── Supplied entries ──

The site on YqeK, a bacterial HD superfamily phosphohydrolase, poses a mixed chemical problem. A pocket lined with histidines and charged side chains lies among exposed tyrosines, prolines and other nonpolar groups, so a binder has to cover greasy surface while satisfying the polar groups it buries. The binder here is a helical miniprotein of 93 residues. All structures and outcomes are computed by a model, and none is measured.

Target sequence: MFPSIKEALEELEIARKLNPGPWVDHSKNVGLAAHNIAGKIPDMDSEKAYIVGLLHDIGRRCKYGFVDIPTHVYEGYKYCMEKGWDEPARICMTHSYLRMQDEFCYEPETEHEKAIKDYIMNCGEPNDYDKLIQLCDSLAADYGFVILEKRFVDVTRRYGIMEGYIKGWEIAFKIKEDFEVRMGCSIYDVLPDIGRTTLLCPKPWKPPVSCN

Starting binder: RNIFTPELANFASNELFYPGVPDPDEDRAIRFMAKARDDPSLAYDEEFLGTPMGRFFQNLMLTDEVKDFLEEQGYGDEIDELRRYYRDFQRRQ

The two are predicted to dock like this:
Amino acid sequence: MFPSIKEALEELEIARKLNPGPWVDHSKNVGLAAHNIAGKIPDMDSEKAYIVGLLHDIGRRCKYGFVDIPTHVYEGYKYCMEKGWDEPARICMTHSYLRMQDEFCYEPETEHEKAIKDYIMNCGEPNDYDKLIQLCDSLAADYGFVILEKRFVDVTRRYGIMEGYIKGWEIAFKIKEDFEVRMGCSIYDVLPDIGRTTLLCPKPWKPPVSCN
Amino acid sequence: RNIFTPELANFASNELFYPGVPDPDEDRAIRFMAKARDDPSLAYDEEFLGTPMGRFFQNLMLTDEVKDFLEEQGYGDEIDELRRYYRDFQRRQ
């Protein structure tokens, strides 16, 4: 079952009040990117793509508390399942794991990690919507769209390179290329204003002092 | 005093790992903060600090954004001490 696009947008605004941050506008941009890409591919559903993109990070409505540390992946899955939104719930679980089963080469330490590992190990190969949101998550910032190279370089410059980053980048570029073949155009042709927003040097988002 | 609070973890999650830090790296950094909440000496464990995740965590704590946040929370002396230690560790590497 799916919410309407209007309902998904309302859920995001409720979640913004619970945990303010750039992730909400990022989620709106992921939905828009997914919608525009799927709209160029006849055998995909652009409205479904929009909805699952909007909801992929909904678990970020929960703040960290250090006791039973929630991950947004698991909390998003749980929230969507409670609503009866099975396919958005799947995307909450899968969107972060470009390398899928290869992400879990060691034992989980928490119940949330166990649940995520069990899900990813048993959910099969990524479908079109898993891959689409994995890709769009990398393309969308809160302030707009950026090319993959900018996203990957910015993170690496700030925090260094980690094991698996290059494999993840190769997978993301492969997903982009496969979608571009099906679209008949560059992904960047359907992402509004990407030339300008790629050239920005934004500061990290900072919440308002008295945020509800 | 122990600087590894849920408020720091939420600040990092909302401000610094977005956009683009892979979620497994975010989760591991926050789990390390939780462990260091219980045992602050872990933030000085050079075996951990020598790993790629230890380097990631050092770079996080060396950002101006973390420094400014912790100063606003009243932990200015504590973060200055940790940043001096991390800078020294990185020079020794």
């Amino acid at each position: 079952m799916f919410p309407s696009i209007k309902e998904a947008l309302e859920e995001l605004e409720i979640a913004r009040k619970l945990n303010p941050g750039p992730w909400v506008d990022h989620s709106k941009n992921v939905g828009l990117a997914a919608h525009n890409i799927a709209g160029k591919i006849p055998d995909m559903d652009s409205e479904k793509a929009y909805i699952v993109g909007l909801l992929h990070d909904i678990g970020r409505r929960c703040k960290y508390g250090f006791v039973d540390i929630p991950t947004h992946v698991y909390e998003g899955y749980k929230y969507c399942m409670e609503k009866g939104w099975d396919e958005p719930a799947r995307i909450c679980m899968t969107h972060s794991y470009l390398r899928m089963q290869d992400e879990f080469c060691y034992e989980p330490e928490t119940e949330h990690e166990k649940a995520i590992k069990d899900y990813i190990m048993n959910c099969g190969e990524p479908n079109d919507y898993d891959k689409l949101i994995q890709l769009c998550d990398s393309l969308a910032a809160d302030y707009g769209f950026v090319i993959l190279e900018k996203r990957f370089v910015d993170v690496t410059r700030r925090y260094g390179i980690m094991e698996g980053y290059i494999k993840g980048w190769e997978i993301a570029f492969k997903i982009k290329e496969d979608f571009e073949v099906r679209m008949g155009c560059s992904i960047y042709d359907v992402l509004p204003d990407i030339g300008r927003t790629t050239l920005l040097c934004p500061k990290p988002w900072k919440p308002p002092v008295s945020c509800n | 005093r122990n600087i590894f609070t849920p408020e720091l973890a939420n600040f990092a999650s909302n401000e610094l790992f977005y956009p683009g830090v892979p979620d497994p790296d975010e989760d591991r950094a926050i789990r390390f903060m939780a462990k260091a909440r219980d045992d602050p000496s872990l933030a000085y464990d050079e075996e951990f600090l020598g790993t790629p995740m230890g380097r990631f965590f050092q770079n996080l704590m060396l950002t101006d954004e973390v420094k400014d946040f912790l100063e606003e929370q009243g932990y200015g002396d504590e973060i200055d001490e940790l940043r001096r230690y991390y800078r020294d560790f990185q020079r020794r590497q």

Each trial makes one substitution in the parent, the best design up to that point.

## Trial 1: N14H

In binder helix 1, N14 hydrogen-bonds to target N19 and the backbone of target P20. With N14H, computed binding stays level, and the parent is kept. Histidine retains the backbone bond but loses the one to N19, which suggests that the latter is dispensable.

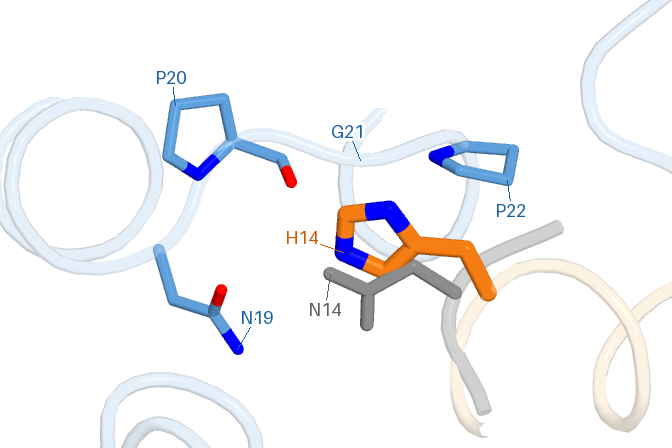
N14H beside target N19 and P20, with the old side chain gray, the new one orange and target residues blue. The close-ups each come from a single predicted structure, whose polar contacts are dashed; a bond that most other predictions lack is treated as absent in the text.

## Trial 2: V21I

───

→ Work item
Each line from the one that includes "N14H beside target" down to the close of the records above is to be given again exactly, and no other line is to appear.

→ Answer for this exercise
N14H beside target N19 and P20, with the old side chain gray, the new one orange and target residues blue. The close-ups each come from a single predicted structure, whose polar contacts are dashed; a bond that most other predictions lack is treated as absent in the text.

## Trial 2: V21I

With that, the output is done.